Mike: Sitting at his desk our friend Jerry interrupts his telephone conversation, his eyes following a German ME-262 as it makes a low pass down the runway. As the WWII jet fighter disappears from sight he apologizes to the person on the other end of the line for his momentary distraction. What Jerry sees out the big picture windows of his office that overlook the ramp and runways of Ellington Field is what I call the "million dollar view" and every day brings something new that would jazz any pilot or airplane enthusiast.

Each airport has its own viewing value for the aviation spectator and depending on location that setting might be worth $20 thousand or $20 million, yet one doesn’t need to spend a fortune for an office on an airport to enjoy such scenery.

At Houston Hobby airport for instance, the city has set up observation areas adjacent to the approach end of the runways on the northwest and southeast sides of the airport. I often see people parked, eating lunch as airplanes come and go. Similar observation areas have been created at airports around the country. Ft. Lauderdale International and Ft. Lauderdale Executive airports in Florida offer picnic tables, and the radio conversations between the tower controllers and the pilots are piped through a public address system. An inexpensive scanner-type radio from RadioShack could provide the same opportunity to listen in.

While Ellington offers almost a constant stream of military and NASA aircraft, Galveston has a patio area near the ramp where people can watch the oil rig helicopters come and go, and planes from the Lone Star Flight Museum take flight. David Wayne Hooks airport in Tomball has a café with windows facing the ramp and runways and a park with a lake where the ducks will happily take your food scraps. Liberty may not have the traffic volume these other airports do but the beauty of this is that each airport is different; imagine sitting at a picnic table, sipping on a soda as a bright yellow J-3 Cub makes its way around the pattern practicing takeoffs and landings.

In Phoenix I used to ride my bike out to the ramp at the Williams Gateway Airport. The view there was breathtaking, not unlike Ellington where a lot of military traffic performed impromptu airshows, but with the Superstition Mountain Wilderness all around, an almost vertical red and brown mastiff topped by a strange wind-blown rock formation called the Hoodoos.

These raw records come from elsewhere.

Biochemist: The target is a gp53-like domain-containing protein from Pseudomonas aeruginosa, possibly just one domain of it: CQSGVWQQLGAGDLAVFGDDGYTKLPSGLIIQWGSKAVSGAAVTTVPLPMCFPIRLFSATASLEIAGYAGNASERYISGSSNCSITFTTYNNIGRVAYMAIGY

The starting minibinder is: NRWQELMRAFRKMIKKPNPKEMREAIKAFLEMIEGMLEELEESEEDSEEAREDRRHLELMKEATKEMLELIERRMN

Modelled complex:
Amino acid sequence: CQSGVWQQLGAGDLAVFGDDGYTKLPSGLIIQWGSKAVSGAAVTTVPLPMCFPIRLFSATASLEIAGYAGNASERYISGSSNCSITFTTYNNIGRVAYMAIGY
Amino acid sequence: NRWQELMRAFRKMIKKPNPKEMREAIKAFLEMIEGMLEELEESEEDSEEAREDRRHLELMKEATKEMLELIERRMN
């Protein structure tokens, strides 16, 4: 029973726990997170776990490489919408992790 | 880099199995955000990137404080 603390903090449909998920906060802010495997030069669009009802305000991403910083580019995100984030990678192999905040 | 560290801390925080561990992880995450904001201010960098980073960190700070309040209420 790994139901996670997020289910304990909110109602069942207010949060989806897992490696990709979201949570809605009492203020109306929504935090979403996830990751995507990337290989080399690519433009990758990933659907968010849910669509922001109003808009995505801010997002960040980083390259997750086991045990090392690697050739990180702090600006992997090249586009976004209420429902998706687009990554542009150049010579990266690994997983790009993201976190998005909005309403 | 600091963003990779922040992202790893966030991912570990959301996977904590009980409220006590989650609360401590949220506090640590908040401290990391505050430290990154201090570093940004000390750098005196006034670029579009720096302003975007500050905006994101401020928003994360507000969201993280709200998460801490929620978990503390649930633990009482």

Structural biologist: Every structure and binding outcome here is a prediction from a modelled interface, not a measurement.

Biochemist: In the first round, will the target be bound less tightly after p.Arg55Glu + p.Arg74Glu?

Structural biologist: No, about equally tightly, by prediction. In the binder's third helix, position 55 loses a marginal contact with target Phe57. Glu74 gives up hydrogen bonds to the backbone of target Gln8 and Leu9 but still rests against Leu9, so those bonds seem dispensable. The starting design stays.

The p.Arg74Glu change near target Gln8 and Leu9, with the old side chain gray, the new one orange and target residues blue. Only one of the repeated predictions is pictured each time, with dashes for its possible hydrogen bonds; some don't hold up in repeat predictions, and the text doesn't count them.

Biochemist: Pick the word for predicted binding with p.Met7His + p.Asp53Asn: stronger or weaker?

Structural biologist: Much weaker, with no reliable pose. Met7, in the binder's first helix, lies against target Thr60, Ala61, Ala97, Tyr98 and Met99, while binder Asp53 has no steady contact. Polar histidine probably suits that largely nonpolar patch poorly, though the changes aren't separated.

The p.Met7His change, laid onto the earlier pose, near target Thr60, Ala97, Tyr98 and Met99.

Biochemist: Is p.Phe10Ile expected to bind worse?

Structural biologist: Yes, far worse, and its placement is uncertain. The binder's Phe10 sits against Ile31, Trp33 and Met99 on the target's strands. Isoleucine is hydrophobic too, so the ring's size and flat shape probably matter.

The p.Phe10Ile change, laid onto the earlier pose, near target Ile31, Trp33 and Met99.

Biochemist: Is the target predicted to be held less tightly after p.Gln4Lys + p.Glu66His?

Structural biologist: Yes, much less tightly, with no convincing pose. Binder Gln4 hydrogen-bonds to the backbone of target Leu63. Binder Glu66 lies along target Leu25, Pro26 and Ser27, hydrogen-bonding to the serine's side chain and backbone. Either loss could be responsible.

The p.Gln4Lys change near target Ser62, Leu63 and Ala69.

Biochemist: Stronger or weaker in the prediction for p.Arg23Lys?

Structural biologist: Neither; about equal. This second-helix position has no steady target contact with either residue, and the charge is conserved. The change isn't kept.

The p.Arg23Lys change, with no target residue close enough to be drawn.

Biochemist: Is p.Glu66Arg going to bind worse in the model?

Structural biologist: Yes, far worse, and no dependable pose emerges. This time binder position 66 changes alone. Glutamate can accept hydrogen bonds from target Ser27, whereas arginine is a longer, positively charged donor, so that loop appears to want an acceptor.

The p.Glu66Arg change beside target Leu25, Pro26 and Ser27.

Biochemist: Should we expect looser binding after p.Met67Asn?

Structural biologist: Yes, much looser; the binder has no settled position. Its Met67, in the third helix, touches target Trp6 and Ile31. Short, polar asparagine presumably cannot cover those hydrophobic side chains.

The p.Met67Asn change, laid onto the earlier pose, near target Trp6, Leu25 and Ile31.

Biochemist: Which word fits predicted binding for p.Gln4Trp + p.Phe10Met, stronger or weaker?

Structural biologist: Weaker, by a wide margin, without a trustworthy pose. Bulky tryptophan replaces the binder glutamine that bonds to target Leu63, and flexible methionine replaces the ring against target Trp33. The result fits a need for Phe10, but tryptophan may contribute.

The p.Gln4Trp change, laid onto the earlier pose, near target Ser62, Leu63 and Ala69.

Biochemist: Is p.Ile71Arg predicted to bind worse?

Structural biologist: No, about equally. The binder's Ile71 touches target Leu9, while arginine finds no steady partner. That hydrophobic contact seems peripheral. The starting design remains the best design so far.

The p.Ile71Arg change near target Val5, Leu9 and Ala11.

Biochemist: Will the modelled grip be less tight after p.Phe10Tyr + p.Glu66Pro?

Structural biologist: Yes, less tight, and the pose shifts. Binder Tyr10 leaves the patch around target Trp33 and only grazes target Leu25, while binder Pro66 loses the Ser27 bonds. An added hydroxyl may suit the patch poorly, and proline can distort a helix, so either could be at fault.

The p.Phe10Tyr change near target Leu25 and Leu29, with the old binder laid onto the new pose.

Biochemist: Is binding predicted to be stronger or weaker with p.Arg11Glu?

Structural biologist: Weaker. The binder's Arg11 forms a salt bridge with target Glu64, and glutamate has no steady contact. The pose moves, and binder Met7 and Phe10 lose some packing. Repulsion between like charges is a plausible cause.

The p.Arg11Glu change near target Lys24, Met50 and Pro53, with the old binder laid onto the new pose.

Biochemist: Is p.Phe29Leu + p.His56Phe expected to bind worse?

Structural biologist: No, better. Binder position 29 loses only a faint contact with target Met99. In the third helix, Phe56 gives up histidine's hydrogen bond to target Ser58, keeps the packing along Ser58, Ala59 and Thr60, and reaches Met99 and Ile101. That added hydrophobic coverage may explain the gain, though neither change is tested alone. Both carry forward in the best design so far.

In Eagle, Colorado I’d sit by the fireplace in the lobby of the Vail Valley Jet Center watching aircraft landing against the backdrop of Rocky Mountain peaks alighted in Aspens regaled in full fall colors, and patches of snow here and there. In the Caribbean I’ve munched on fries at a small beachfront restaurant next to an airstrip while boats lazily drift along in turquoise waters of a half-moon shaped bay surrounded by white sandy beaches.

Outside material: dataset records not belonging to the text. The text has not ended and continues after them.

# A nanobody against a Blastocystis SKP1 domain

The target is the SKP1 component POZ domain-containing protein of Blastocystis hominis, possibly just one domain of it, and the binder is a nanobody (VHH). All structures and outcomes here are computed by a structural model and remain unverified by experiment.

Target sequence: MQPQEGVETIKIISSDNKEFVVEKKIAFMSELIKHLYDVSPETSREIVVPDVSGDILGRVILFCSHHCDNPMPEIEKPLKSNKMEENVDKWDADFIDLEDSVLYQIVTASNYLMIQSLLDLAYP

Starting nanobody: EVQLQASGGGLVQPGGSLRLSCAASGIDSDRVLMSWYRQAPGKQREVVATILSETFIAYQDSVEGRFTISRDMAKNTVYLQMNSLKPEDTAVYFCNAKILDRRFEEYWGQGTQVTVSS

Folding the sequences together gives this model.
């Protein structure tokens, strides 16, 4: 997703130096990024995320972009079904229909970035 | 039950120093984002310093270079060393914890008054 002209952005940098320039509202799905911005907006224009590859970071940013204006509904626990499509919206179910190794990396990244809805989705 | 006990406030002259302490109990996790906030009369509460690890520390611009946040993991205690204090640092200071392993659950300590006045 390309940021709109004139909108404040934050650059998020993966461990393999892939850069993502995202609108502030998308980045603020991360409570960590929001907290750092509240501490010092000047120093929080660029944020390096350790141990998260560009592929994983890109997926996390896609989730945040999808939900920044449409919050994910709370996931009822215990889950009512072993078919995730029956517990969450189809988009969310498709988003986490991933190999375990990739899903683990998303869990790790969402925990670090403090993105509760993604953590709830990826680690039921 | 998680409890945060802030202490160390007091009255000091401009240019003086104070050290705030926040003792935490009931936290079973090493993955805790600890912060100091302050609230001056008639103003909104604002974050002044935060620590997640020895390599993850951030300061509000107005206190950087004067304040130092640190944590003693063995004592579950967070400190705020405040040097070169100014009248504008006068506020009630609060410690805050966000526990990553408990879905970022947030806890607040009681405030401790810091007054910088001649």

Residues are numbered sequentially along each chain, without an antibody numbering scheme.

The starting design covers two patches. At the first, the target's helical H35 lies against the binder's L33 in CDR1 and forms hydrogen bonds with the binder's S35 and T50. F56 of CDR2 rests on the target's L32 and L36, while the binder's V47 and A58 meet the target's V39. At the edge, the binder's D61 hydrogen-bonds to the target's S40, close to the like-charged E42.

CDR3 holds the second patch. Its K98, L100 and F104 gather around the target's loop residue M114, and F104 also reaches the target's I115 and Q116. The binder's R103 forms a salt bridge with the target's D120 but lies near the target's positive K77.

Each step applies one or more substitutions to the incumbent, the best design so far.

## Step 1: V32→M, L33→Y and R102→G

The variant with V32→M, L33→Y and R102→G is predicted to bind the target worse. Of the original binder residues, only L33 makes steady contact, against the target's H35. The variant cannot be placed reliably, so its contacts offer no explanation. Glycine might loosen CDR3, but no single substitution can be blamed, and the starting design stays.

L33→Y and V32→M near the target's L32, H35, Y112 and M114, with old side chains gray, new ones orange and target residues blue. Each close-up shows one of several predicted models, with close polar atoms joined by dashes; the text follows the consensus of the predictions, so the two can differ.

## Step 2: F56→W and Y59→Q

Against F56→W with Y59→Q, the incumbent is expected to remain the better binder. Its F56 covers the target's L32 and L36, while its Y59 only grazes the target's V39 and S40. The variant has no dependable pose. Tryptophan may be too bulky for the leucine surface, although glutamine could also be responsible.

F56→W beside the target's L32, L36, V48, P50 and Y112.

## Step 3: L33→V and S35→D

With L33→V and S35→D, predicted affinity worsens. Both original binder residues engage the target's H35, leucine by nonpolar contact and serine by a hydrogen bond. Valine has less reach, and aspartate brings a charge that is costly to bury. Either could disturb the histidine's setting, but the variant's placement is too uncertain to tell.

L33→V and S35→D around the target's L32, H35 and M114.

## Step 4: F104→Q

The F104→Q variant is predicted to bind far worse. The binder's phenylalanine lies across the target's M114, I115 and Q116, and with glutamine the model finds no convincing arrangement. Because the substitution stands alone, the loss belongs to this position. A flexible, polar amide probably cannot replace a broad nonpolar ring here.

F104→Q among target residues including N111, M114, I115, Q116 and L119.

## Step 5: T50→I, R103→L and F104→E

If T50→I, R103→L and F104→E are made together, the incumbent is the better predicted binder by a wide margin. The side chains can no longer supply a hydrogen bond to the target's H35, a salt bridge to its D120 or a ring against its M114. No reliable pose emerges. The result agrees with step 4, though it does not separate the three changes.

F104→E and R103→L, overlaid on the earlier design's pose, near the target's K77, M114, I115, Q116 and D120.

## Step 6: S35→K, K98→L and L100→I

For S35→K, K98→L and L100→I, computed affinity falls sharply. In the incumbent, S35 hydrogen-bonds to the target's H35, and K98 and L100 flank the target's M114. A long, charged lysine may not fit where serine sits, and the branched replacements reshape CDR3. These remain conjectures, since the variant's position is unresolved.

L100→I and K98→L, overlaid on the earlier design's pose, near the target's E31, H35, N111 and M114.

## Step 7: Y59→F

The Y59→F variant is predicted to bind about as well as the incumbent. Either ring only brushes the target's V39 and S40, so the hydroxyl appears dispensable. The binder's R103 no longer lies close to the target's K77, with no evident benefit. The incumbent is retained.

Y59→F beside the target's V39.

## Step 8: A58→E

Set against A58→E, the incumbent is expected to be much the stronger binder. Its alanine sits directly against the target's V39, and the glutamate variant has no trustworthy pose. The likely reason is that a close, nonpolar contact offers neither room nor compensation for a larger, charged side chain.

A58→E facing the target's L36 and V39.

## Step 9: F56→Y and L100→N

All of these are wonderful experiences but the greatest views I have had the privilege to behold are looks on the faces of little kids experiencing the thrill and wonder of flight for the first time as they look out those cockpit windows at the far horizon and imagining what lies just beyond. For a great example, search on the Internet for a video called Lainey’s First Airplane Ride, and you’ll see what I mean. It’s priceless.